The fact that the Vatican insisted on a particular date in the year, 28-29 November, St. Andrew’s Day, the dedicatory feast of the Istanbul patriarchate, rather than agreeing a date with the host country as is usually the case with state visits, created further problems. The Turkish government took the view that November 2005 was too soon and agreed on November 2006.

This coincided with a NATO summit which the Prime Minister of Turkey automatically attends. Just a month before the visit was announced that Mr. Erdoğan would not be in Turkey when Benedict XVI arrived. Under the particular circumstances of this visit the Vatican was asking rather a lot by expecting the premier to cancel one of his major engagements in the year. Matters were not helped by remarks to Corriere della Sera by the president of the Catholic bishops in Turkey, Bishop Ruggero Franceschini that “Elections are on the horizon and perhaps both left-wing and right-wing extremists who oppose dialogue prevailed. The prime minister probably thought that by not meeting the pope he had one less problem during the electoral campaign.” Mr. Erdoğan, according to the bishop, felt that there was no “benefit for his public image” to demonstrating the secular nature of the country by meeting the pope.

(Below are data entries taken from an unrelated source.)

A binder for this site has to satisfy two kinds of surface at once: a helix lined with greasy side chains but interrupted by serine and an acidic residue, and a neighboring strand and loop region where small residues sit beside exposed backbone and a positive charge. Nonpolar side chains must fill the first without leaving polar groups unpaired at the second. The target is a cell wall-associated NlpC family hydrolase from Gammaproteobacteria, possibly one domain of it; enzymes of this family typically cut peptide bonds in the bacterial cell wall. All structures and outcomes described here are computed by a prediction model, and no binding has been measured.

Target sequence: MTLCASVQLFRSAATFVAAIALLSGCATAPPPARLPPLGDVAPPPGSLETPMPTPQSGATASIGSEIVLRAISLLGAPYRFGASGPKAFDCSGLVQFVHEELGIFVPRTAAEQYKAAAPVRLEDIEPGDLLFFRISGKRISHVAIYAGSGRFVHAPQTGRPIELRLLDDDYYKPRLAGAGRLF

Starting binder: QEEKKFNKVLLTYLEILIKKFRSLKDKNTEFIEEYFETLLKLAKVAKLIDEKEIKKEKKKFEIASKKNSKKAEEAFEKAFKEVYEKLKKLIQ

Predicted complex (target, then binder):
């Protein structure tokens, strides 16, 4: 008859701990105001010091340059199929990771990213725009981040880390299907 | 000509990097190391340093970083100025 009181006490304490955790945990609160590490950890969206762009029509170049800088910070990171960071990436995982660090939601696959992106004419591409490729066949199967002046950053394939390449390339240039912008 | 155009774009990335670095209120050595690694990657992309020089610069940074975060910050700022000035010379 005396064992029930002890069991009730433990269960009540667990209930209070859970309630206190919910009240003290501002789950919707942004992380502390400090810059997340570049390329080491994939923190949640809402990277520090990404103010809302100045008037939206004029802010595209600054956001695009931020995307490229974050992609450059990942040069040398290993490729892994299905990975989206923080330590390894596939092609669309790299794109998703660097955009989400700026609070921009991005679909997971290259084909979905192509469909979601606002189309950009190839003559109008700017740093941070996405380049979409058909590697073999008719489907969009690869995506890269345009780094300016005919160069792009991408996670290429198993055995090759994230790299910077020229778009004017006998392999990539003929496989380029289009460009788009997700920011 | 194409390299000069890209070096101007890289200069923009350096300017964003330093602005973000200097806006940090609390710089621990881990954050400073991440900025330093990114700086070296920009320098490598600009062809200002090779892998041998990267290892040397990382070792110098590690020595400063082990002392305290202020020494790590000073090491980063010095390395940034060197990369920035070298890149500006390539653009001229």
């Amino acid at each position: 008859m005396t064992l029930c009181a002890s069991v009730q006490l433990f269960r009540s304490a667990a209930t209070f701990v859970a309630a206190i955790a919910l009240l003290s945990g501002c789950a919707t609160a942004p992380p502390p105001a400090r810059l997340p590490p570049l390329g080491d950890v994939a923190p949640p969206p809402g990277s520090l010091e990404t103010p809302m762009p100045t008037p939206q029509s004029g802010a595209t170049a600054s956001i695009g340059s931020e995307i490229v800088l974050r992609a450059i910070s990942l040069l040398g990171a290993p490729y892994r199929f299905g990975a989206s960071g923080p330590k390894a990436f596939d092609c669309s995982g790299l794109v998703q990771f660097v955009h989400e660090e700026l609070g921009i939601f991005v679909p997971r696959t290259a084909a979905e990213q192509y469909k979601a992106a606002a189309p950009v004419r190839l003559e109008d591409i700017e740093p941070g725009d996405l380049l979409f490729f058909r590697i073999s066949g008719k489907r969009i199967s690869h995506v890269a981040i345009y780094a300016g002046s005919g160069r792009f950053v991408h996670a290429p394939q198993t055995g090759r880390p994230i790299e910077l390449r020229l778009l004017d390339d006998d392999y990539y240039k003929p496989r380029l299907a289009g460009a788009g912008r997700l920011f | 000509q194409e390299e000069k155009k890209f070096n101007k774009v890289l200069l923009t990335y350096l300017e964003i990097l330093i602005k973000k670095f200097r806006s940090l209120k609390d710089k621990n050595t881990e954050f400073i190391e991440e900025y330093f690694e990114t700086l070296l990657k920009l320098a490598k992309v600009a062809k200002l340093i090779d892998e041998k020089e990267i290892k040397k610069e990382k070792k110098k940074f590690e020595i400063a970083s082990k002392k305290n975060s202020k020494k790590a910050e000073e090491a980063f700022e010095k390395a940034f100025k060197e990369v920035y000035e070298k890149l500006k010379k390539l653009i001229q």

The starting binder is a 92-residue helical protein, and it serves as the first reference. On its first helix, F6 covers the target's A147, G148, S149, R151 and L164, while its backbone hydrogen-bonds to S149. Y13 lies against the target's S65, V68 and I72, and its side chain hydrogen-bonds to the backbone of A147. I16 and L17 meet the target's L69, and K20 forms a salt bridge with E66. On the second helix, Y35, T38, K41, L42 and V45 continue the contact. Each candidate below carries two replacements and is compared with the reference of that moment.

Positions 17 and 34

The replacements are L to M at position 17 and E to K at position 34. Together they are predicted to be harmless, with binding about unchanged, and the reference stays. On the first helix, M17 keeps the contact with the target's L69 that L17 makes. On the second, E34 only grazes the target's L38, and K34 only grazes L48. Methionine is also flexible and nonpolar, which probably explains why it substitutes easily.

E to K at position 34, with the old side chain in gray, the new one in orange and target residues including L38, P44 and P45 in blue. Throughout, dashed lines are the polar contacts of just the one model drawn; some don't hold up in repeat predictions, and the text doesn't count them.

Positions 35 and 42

So the visit goes ahead. Under heavy security the Pope will arrive in Ankara on 28 November. The planners appointed by the Vatican for the visit have decided that the papal visit to the Turkish capital will be purely a diplomatic occasion. Benedict XVI will address a group of officials and diplomats, though even ambassadors’ wives are not to be invited. Most remarkably as plans stand at the time of writing, unlike his predecessor in 1979, Benedict XVI will not meet the local Christian community in the Turkish capital –a matter on which local feeling runs high. Meanwhile not surprisingly large numbers of protestors are said to be preparing to demonstrate against the visit by a figure apparently so unfriendly to their country and its historic aspirations.

A Conclusion

If there is a lesson to be extracted from these events it is not that dealings between Turkey and the Vatican represent “a clash of civilizations”. Rather they demonstrate the limitations of bureaucracies and that the Vatican is trying to re-enter the European political stage in a way not seen since 1870. The Vatican’s lingering pretensions to temporal, as opposed to spiritual, authority have ensnared it in international complications which more capable and democratically-minded diplomats and administrators would easily have foreseen. In Ankara there seems to be a general wish for diplomatic relations with the Vatican to continue. But many western observers, and in particular Catholics, will surely ask themselves whether it would not be better for the Vatican diplomatic service to fold its tents in countries like Turkey where it has few interests and operate on a purely spiritual basis.

Equally, sooner or later, Turkey will have to take non-Muslim religions in the country out of the unique vacuum in which they currently operate. In modern societies religious organizations, like any other corporate bodies, are entitled to a clear footing in law which guarantees an absolute freedom to operate and also safeguards their rights to buildings which have, in some cases, been theirs for centuries.